If a line below falls between the line with "## Trial 1: Asn30→Trp" and the line with "## Trial 5: Asn30→Leu", or is one of those two, output it exactly; output nothing else and no pictures.

Task input
::::::
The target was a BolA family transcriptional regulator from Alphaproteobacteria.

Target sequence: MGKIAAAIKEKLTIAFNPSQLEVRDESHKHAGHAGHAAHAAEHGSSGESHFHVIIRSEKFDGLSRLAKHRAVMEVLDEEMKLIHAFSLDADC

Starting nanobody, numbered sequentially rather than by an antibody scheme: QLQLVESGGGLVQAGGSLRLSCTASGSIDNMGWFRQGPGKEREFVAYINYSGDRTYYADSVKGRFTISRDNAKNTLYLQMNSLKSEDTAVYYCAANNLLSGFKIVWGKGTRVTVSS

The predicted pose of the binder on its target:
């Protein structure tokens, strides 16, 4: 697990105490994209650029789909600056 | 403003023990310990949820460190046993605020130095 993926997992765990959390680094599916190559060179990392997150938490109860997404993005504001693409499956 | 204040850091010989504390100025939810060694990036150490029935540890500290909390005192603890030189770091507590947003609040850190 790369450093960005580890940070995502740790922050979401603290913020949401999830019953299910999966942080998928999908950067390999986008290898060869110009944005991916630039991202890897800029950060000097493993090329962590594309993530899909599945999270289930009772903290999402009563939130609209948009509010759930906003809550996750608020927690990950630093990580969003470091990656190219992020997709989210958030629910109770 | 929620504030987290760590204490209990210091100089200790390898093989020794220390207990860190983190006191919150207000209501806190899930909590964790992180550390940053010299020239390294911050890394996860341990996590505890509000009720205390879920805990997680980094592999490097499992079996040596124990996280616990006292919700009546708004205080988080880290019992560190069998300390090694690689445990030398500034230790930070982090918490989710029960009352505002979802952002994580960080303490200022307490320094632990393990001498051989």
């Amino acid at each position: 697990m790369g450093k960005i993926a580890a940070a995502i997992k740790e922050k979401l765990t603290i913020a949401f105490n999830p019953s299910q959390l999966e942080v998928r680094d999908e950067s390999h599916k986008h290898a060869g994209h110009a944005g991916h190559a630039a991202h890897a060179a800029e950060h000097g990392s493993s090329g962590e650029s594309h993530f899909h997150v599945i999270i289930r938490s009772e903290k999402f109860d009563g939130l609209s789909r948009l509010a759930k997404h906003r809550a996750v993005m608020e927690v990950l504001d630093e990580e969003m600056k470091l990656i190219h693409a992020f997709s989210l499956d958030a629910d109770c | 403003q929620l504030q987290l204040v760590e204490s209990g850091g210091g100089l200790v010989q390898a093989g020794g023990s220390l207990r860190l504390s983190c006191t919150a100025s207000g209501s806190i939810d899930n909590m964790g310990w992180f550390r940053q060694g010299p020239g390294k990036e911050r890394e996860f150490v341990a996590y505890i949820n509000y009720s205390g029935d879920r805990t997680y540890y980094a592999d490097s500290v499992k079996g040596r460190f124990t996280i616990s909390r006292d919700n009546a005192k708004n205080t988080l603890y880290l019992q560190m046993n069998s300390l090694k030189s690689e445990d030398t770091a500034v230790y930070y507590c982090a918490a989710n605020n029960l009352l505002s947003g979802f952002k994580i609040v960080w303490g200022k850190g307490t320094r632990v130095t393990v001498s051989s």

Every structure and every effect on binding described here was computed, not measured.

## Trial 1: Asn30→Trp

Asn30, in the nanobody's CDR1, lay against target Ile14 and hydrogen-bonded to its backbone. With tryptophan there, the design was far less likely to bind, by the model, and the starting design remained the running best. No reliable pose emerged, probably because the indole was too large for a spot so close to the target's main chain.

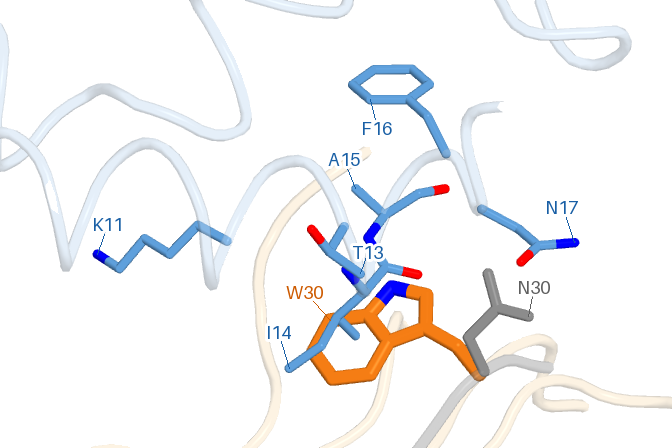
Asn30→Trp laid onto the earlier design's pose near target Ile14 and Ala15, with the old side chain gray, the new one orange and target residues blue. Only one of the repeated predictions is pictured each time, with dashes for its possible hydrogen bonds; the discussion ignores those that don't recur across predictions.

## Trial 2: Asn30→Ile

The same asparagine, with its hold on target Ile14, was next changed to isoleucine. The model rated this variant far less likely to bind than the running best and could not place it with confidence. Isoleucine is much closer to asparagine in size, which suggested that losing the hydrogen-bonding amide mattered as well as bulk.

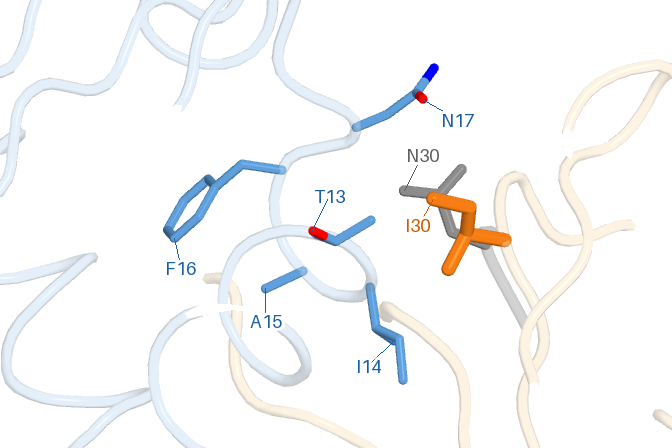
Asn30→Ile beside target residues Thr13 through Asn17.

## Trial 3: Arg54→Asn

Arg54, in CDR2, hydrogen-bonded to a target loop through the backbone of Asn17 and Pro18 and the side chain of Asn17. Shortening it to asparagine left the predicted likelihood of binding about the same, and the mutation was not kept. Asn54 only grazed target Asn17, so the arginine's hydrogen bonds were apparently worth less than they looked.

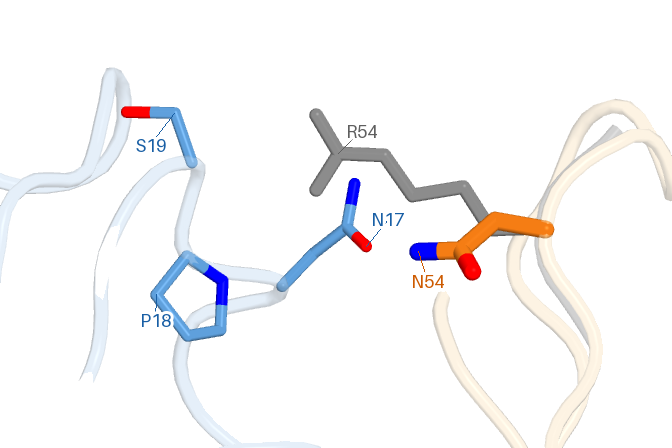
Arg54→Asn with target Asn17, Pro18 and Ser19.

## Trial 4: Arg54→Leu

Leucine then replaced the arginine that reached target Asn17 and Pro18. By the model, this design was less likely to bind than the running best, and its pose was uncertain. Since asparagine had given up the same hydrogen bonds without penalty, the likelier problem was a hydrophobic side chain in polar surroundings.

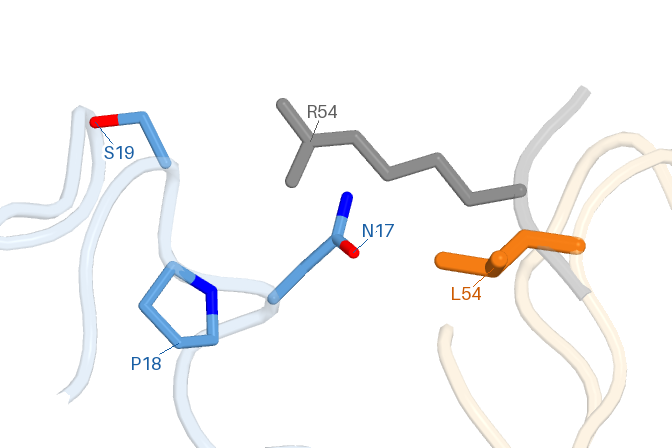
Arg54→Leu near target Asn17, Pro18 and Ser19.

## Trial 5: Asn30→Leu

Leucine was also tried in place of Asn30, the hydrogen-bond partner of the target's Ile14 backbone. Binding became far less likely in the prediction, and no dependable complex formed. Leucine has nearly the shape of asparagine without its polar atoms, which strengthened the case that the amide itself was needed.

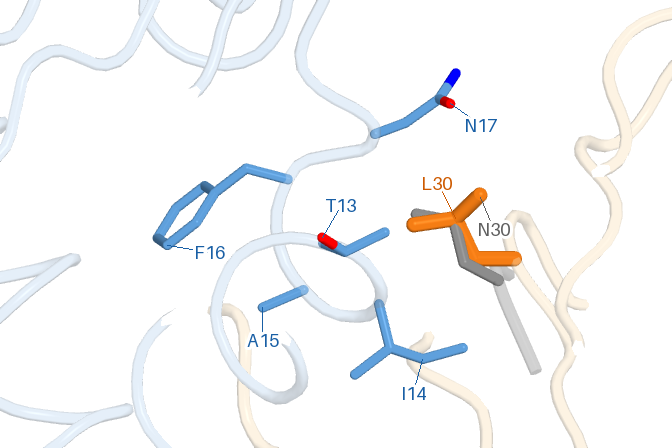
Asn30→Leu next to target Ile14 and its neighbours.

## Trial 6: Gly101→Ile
::::::
Response box
## Trial 1: Asn30→Trp

Asn30, in the nanobody's CDR1, lay against target Ile14 and hydrogen-bonded to its backbone. With tryptophan there, the design was far less likely to bind, by the model, and the starting design remained the running best. No reliable pose emerged, probably because the indole was too large for a spot so close to the target's main chain.

Asn30→Trp laid onto the earlier design's pose near target Ile14 and Ala15, with the old side chain gray, the new one orange and target residues blue. Only one of the repeated predictions is pictured each time, with dashes for its possible hydrogen bonds; the discussion ignores those that don't recur across predictions.

## Trial 2: Asn30→Ile

The same asparagine, with its hold on target Ile14, was next changed to isoleucine. The model rated this variant far less likely to bind than the running best and could not place it with confidence. Isoleucine is much closer to asparagine in size, which suggested that losing the hydrogen-bonding amide mattered as well as bulk.

Asn30→Ile beside target residues Thr13 through Asn17.

## Trial 3: Arg54→Asn

Arg54, in CDR2, hydrogen-bonded to a target loop through the backbone of Asn17 and Pro18 and the side chain of Asn17. Shortening it to asparagine left the predicted likelihood of binding about the same, and the mutation was not kept. Asn54 only grazed target Asn17, so the arginine's hydrogen bonds were apparently worth less than they looked.

Arg54→Asn with target Asn17, Pro18 and Ser19.

## Trial 4: Arg54→Leu

Leucine then replaced the arginine that reached target Asn17 and Pro18. By the model, this design was less likely to bind than the running best, and its pose was uncertain. Since asparagine had given up the same hydrogen bonds without penalty, the likelier problem was a hydrophobic side chain in polar surroundings.

Arg54→Leu near target Asn17, Pro18 and Ser19.

## Trial 5: Asn30→Leu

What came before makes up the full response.